(Stored records)
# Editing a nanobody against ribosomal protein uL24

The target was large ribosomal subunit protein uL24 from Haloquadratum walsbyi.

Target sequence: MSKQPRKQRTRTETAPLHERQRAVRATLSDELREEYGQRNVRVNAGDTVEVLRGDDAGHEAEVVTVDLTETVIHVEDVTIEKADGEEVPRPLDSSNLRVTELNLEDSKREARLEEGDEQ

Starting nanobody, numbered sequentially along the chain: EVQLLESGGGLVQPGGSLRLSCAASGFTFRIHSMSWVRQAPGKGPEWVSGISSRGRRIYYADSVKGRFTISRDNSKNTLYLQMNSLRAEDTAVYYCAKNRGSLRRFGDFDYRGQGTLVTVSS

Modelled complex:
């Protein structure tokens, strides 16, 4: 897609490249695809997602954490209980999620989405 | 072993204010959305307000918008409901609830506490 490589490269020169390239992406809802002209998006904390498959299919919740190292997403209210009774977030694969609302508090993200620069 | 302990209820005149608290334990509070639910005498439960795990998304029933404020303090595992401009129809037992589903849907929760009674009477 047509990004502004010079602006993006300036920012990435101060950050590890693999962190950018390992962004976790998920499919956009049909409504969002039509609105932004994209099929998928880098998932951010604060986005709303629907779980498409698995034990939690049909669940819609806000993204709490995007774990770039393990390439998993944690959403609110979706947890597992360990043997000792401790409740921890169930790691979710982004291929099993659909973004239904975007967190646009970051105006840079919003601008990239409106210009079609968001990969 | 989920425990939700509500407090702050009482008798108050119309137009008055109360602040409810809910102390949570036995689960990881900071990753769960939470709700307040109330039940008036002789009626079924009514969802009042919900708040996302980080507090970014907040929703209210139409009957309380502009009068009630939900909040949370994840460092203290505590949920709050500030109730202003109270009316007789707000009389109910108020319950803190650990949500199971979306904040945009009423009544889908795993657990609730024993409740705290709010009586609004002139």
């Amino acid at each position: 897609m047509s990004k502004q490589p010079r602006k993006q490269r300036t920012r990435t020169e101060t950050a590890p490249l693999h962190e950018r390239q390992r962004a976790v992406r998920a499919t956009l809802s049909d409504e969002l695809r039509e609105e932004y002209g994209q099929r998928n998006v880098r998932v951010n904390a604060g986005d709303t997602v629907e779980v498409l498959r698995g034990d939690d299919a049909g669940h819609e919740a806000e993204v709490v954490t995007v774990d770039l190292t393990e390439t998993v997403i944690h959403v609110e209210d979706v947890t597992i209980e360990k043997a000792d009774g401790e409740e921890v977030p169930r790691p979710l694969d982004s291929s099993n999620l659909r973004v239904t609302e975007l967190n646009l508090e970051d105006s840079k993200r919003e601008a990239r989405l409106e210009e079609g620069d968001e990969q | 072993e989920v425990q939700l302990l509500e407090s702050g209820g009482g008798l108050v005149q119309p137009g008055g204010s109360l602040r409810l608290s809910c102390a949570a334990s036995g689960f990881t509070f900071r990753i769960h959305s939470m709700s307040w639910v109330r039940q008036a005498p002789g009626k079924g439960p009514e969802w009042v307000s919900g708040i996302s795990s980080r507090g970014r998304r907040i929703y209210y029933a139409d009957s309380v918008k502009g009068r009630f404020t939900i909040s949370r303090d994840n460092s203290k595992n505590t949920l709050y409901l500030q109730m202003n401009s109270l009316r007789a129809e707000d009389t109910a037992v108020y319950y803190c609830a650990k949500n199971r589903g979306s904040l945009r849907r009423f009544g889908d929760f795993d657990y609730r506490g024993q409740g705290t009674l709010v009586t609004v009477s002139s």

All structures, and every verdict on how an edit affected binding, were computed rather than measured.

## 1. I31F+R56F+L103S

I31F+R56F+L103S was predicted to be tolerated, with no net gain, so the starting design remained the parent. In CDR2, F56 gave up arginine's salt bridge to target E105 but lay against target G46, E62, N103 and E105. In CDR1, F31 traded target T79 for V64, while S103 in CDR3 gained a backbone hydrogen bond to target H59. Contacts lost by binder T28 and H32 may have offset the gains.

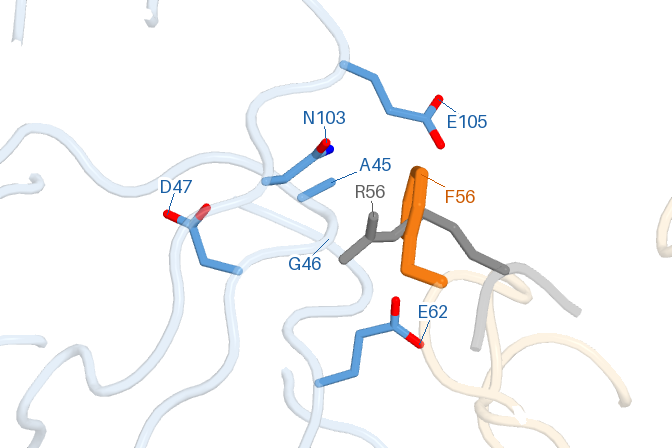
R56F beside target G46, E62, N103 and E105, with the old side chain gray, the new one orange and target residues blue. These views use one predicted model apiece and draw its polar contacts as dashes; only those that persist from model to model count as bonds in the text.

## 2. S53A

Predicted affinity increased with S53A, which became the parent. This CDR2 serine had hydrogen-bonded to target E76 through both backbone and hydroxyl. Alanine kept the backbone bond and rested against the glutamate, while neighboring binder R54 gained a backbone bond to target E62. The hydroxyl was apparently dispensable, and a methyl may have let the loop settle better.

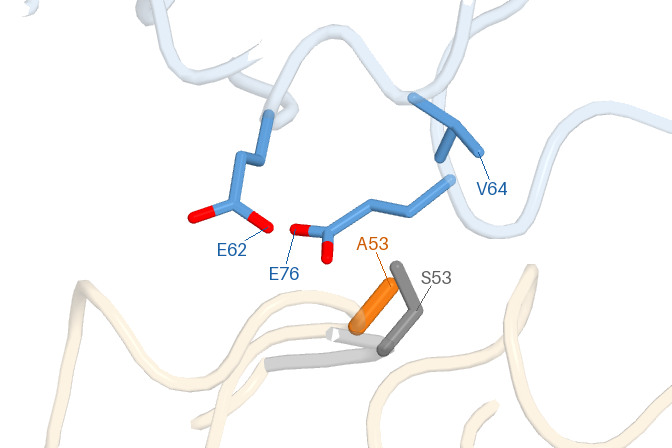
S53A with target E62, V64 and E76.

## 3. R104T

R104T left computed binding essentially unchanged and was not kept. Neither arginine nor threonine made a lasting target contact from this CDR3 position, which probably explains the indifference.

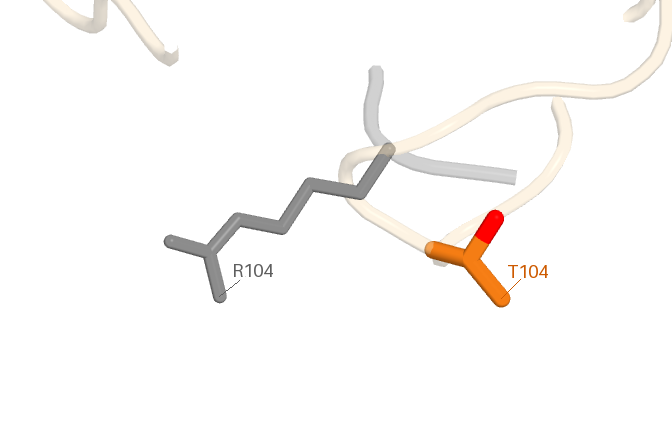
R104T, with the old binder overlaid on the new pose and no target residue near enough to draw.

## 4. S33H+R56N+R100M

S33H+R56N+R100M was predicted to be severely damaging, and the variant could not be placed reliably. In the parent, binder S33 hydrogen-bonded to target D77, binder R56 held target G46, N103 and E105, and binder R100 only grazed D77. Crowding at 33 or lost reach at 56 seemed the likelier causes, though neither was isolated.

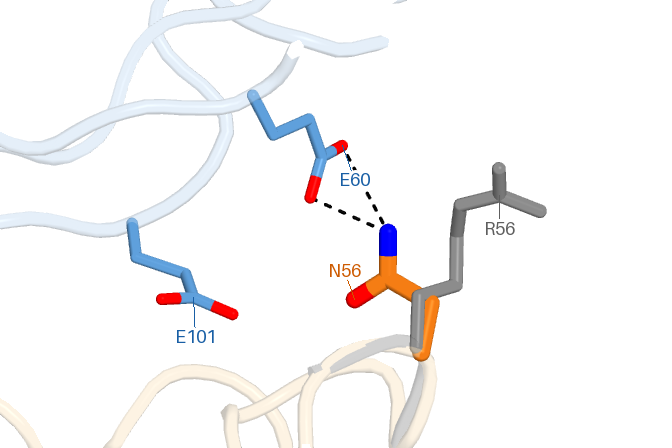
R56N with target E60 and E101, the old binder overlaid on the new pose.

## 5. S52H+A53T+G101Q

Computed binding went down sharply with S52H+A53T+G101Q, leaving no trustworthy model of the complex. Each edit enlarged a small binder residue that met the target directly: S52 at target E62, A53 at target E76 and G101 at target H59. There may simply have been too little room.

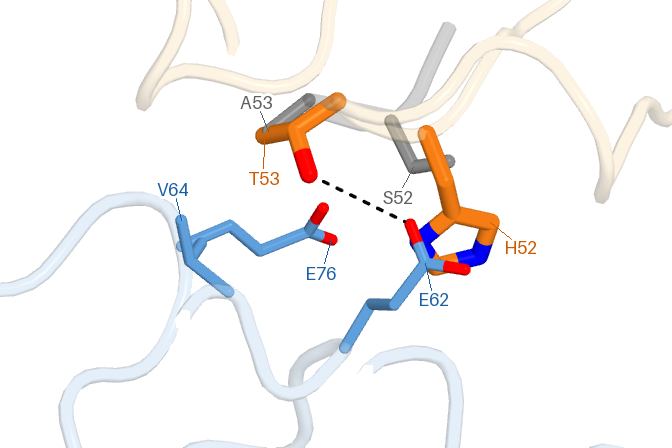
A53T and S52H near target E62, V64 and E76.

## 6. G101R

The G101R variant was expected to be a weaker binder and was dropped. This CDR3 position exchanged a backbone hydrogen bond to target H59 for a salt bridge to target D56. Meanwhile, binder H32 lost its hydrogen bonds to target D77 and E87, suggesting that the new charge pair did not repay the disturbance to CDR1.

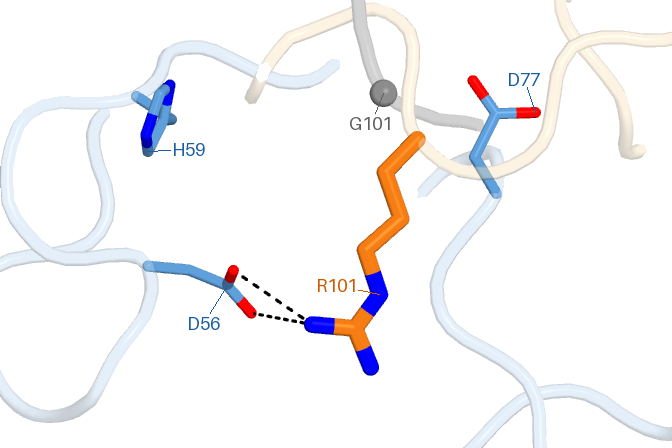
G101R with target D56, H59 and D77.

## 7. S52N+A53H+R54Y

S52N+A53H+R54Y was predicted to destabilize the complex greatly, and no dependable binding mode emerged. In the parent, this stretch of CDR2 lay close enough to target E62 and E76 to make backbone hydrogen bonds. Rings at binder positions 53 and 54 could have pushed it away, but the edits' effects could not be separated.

= What you need to do =
Say how many lines of the preceding data include the word "pose". The number is the whole answer.

= Result for this exercise =
2